TASK PROMPT: Show all lines containing "rests" from the data below.

Records drawn from a dataset:
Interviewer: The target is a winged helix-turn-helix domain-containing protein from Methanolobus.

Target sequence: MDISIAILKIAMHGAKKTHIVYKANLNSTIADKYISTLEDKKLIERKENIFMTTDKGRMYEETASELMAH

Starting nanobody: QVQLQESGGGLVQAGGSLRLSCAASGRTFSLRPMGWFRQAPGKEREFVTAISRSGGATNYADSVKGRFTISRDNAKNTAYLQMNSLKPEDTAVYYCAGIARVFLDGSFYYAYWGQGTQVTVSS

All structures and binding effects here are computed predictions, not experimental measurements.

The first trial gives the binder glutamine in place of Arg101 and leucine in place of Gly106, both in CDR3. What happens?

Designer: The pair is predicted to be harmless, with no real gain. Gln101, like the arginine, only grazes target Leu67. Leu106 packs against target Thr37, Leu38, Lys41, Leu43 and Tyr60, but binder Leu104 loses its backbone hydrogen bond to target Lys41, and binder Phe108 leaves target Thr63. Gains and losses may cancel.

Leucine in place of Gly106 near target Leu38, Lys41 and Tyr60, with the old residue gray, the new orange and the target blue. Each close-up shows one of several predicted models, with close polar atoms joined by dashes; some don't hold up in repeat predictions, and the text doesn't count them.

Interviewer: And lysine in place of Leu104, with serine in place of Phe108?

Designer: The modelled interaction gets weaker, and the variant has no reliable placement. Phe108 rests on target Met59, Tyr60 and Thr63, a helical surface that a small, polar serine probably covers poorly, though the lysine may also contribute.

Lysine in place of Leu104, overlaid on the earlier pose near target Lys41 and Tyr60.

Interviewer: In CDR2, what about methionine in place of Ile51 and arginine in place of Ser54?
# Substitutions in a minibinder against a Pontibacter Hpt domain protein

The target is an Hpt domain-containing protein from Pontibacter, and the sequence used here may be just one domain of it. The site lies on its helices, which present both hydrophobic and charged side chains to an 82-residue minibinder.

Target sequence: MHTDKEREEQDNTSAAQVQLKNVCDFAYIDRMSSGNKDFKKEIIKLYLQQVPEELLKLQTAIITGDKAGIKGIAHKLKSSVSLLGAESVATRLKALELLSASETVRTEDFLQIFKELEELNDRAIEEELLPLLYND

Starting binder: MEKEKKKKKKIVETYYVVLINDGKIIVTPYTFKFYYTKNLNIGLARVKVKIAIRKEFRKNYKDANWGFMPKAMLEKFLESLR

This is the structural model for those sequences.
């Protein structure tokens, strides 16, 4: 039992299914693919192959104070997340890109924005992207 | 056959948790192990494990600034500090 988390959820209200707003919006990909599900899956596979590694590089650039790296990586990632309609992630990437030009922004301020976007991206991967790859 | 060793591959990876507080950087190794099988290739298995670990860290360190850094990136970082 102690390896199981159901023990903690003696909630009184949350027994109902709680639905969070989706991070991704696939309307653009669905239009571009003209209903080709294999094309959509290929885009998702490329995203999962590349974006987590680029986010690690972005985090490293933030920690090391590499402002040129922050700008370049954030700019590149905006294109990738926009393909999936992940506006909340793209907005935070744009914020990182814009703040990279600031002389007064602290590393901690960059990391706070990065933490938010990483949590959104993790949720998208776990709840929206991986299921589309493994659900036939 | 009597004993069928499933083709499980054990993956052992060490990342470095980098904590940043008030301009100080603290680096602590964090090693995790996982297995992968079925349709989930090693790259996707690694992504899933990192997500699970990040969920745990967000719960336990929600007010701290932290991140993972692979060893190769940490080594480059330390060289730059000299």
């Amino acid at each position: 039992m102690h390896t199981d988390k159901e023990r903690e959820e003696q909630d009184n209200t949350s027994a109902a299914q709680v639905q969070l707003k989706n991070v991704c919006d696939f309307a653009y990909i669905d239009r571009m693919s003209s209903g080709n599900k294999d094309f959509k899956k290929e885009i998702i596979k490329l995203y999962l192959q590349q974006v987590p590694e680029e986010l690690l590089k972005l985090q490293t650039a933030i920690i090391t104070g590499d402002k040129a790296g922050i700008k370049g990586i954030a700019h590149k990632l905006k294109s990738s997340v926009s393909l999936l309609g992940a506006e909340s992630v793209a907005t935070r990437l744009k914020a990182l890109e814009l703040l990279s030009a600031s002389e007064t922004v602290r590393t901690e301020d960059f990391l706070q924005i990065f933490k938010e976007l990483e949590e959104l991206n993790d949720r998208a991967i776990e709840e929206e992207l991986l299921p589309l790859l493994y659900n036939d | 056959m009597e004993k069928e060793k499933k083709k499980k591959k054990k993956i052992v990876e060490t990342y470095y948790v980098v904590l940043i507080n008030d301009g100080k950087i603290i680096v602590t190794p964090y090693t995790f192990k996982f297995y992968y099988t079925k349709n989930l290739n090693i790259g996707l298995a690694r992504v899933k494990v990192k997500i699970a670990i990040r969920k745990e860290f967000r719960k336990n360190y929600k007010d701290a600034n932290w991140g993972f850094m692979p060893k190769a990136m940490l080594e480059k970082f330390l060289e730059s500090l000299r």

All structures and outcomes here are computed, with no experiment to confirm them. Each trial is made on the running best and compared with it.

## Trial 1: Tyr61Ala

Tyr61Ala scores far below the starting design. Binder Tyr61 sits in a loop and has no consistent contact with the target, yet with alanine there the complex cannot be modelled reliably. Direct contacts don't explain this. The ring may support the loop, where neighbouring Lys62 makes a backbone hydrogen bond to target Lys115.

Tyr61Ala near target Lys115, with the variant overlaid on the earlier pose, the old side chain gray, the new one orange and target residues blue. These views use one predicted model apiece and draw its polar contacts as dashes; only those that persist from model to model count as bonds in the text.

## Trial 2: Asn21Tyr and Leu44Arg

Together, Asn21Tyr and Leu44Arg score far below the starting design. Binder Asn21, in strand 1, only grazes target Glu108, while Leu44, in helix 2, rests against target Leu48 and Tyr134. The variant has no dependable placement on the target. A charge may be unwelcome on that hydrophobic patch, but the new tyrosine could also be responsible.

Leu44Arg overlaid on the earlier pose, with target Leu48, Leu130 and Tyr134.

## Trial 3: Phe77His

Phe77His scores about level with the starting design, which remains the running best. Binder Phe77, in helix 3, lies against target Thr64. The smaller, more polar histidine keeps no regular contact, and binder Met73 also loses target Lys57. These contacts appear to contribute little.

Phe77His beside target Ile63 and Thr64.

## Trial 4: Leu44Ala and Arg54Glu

RESULT:
Designer: The modelled interaction gets weaker, and the variant has no reliable placement. Phe108 rests on target Met59, Tyr60 and Thr63, a helical surface that a small, polar serine probably covers poorly, though the lysine may also contribute.
Together, Asn21Tyr and Leu44Arg score far below the starting design. Binder Asn21, in strand 1, only grazes target Glu108, while Leu44, in helix 2, rests against target Leu48 and Tyr134. The variant has no dependable placement on the target. A charge may be unwelcome on that hydrophobic patch, but the new tyrosine could also be responsible.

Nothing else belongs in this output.